A Entidade Reguladora dos Serviços Energéticos (ERSE) quer pagamento fracionado das faturas de luz e gás aos clientes afetados pelo mau tempo e impedir os comercializadores de cortar fornecimento e de cobrar a potência contratada.

Executive Digest com Lusa
Fevereiro 6, 2026
12:26

A Entidade Reguladora dos Serviços Energéticos (ERSE) quer pagamento fracionado das faturas de luz e gás aos clientes afetados pelo mau tempo e impedir os comercializadores de cortar fornecimento e de cobrar a potência contratada.

Estas são algumas das medidas extraordinárias adicionais que o regulador da energia colocou a “consulta urgente dos comercializadores, operadores de rede e associações representativas dos clientes” e que irá aprovar “em regulamentação específica, num curto prazo, após a ponderação dos comentários recebidos”, segundo um comunicado divulgado no seu ‘site’.
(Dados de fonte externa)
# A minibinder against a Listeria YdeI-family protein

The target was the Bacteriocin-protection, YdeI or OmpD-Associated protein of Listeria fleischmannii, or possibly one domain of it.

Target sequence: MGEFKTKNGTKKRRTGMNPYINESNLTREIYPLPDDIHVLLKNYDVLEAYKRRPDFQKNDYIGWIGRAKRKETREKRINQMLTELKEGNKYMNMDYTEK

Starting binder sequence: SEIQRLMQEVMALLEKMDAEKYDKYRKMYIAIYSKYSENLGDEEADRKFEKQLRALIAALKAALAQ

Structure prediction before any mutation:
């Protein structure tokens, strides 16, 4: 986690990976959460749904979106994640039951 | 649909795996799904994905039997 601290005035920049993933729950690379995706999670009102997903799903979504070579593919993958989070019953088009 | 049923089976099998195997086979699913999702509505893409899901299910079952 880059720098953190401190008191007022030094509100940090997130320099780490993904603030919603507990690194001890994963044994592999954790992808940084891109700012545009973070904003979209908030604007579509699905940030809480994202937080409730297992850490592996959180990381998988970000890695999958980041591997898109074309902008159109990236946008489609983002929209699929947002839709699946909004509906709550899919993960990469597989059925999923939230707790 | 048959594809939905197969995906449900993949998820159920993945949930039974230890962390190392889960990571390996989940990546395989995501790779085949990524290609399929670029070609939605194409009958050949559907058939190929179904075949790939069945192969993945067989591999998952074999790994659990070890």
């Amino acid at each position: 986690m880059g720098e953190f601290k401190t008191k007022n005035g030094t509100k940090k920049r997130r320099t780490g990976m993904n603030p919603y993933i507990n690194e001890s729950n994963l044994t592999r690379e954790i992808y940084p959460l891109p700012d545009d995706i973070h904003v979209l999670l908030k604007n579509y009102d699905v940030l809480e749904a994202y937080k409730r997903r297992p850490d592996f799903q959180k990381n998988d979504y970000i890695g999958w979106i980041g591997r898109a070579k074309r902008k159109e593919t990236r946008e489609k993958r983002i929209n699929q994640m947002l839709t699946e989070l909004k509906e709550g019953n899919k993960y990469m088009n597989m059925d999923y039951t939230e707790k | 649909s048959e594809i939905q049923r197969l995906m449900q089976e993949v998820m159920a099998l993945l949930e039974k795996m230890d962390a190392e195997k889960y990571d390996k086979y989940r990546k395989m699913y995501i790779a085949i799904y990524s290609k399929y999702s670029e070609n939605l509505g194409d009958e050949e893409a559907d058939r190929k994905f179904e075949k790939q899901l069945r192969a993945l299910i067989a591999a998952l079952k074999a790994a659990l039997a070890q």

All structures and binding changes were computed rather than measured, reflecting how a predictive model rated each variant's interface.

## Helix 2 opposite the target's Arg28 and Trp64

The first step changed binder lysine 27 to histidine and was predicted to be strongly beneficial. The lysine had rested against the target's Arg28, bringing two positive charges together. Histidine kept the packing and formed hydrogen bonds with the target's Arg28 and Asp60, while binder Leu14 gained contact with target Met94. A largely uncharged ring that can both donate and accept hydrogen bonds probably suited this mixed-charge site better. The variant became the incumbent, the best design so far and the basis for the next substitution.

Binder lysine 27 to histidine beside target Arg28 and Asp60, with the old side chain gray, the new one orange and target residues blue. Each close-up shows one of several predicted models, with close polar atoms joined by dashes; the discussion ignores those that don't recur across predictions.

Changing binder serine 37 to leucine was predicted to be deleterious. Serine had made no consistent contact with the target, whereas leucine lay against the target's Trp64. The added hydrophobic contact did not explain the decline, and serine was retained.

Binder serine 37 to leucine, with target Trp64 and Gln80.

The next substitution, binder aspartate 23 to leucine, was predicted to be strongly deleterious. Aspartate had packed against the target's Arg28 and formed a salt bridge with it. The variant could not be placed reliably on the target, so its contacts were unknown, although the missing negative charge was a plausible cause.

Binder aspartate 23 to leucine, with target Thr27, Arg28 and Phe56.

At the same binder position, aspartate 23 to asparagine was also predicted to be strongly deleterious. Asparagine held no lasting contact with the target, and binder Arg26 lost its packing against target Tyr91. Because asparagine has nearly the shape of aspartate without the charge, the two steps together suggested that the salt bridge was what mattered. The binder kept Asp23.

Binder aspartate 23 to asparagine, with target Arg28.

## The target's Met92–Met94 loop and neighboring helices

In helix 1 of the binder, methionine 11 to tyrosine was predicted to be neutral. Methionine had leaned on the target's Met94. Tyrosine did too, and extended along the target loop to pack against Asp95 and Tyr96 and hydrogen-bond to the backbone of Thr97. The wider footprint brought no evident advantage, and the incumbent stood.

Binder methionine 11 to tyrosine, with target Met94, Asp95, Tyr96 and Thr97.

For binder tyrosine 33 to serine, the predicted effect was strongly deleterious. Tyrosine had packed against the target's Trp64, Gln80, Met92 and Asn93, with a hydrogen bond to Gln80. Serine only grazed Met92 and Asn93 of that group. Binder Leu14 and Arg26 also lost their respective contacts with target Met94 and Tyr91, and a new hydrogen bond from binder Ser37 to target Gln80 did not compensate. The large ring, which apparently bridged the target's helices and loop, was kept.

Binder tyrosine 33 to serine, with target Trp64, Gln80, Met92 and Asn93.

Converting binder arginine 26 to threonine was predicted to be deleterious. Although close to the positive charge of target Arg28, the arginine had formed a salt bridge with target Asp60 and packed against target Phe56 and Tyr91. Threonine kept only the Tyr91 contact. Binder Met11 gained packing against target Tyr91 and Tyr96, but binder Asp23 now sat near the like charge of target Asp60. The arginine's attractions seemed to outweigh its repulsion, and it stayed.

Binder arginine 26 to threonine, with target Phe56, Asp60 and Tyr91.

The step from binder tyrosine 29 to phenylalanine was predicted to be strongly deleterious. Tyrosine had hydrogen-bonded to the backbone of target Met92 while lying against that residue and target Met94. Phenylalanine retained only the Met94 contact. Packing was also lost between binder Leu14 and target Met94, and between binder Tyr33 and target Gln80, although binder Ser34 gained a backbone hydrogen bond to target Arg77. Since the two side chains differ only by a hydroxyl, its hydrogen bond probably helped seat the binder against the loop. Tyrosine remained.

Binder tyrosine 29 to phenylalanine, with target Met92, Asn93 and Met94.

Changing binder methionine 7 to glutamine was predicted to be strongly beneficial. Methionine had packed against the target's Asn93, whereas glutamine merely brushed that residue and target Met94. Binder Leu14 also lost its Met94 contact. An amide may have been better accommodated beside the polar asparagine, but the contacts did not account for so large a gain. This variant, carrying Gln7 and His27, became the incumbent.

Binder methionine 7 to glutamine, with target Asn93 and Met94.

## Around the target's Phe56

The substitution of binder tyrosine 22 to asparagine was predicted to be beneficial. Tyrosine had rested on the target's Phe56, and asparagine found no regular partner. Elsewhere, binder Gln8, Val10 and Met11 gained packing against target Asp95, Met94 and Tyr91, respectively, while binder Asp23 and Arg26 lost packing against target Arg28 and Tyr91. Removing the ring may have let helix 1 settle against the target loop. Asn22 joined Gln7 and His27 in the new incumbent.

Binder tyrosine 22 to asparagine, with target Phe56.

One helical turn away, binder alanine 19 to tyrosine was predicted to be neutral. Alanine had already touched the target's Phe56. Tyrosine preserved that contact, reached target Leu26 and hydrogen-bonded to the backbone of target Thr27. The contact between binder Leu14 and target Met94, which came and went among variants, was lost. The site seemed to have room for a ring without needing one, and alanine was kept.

Estas determinações seguem-se a um primeiro pacote de medidas aprovado pela ERSE na passada quarta-feira, tendo como objetivo a “proteção dos clientes e consumidores de energia nos concelhos afetados” pelo mau tempo.
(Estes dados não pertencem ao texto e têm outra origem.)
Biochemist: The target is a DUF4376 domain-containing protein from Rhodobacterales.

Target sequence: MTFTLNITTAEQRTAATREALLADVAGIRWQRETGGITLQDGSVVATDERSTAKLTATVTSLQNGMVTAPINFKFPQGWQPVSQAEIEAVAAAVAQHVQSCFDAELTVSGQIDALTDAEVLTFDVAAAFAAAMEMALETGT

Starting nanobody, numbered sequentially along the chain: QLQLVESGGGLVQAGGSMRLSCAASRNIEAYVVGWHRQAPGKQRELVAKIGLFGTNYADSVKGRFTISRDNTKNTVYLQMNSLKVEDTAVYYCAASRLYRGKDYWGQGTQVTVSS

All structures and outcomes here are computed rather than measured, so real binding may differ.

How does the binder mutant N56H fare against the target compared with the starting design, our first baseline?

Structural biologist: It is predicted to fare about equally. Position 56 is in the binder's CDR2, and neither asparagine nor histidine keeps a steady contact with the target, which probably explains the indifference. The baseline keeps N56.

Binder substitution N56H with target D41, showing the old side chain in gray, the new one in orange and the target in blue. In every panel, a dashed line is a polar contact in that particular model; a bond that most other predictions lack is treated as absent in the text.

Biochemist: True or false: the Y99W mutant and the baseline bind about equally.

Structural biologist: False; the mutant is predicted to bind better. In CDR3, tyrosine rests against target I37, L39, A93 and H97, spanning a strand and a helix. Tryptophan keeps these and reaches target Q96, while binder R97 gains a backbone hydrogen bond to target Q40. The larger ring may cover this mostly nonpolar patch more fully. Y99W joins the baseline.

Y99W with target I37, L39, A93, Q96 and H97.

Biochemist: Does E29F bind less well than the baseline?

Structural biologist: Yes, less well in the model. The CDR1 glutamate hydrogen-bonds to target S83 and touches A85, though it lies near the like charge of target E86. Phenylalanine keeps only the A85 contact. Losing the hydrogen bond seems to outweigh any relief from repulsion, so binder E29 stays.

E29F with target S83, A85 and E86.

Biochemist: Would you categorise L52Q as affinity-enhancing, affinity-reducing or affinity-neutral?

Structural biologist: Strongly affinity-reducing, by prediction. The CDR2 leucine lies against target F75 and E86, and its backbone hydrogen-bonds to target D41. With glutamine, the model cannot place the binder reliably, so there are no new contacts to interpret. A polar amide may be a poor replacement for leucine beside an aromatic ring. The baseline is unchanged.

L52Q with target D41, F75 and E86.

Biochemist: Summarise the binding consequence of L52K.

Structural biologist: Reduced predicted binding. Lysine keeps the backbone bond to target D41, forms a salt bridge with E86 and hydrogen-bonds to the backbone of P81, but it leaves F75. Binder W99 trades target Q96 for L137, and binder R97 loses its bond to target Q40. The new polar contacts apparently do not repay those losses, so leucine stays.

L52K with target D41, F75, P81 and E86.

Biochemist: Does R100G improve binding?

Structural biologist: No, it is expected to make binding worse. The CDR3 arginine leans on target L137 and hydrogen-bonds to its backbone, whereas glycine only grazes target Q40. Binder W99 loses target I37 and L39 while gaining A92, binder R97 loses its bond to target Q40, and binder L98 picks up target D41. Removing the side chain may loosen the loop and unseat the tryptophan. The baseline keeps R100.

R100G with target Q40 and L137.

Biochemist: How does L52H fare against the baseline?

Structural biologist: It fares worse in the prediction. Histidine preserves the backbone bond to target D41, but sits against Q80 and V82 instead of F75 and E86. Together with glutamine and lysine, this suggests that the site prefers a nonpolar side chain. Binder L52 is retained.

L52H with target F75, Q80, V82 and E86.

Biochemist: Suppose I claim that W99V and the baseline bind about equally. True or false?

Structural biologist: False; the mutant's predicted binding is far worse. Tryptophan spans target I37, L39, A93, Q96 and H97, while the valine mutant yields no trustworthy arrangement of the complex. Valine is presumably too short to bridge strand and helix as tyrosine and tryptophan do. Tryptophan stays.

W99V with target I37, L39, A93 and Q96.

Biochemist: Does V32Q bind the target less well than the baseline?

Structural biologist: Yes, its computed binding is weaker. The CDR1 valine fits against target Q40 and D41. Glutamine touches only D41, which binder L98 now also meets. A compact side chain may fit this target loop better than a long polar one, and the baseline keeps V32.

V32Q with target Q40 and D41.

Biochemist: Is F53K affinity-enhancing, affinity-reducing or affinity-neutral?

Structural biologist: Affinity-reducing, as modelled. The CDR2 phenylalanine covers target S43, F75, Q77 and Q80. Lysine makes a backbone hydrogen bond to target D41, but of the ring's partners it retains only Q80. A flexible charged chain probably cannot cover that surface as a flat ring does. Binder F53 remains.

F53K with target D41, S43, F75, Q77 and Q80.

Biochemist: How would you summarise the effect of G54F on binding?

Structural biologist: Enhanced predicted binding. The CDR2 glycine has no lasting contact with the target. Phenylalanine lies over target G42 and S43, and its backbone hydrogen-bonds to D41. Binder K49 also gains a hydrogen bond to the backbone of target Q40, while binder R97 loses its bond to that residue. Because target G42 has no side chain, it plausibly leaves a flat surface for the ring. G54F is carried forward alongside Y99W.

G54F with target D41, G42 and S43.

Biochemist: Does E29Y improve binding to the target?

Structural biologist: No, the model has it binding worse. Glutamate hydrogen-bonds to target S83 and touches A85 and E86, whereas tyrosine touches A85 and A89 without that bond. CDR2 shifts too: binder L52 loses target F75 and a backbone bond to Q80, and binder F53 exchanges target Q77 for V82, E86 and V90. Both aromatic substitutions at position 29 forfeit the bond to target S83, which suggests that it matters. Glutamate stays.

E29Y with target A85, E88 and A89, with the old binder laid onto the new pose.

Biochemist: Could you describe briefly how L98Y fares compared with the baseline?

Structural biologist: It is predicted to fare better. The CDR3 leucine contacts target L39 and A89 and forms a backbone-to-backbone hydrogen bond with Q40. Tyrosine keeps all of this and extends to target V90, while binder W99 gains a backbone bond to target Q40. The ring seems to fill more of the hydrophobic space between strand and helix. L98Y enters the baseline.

Assim, e “paralelamente aos trabalhos de reposição do serviço que estão a ser efetuados pelos operadores de rede”, o regulador quer estabelecer regras extraordinárias impedindo a interrupção dos fornecimentos de eletricidade e gás e a faturação da potência contratada aos clientes afetados.

Determina ainda que sejam instituídos planos de pagamento fracionados e criadas “regras especiais relativas às variáveis de faturação ajustadas à situação, em termos mais favoráveis para os consumidores afetados”.

A outra medida extraordinária prevista pela ERSE é a “desoneração das obrigações dos comercializadores” junto dos operadores de redes e do Gestor Integrado de Garantias.

Na quarta-feira, o regulador tinha já proibido os comercializadores de cortarem a luz por falta de pagamento aos clientes dos concelhos abrangidos pelo estado de calamidade, dispensando-os também dos encargos de potência contratada devidos pelo uso de redes, “uma vez que este encargo paga a disponibilidade da rede, a qual foi afetada”.

O regulador da energia determinou então que “o operador de rede de distribuição fica impedido de efetuar interrupções de fornecimento ou reduções de potência contratada por facto imputável ao cliente, como a falta ou a impossibilidade de pagamento, aos clientes em baixa tensão”.

Adicionalmente, estabeleceu que a estimativa do consumo de energia para o período de tempo em que os clientes tiveram o fornecimento de eletricidade interrompido devido à tempestade Kristin é nula, conforme previsto no Guia de Medição, Leitura e Disponibilização de Dados do Setor Elétrico.

Treze pessoas morreram em Portugal desde a semana passada na sequência da passagem das depressões Kristin e Leonardo, que provocaram também muitas centenas de feridos e desalojados.

A destruição total ou parcial de casas, empresas e equipamentos, a queda de árvores e de estruturas, o fecho de estradas, escolas e serviços de transporte, e o corte de energia, água e comunicações são as principais consequências materiais do temporal.

As regiões Centro, Lisboa e Vale do Tejo e Alentejo são as mais afetadas.

O Governo prolongou a situação de calamidade até dia 15 para 68 concelhos, que irão beneficiar de medidas de apoio até 2,5 mil milhões de euros.

A situação de calamidade em Portugal continental foi inicialmente decretada entre 28 de janeiro e 01 de fevereiro para cerca de 60 municípios, tendo depois sido estendida até ao dia 08 para 68 concelhos, voltando a ser prolongada até 15 de fevereiro.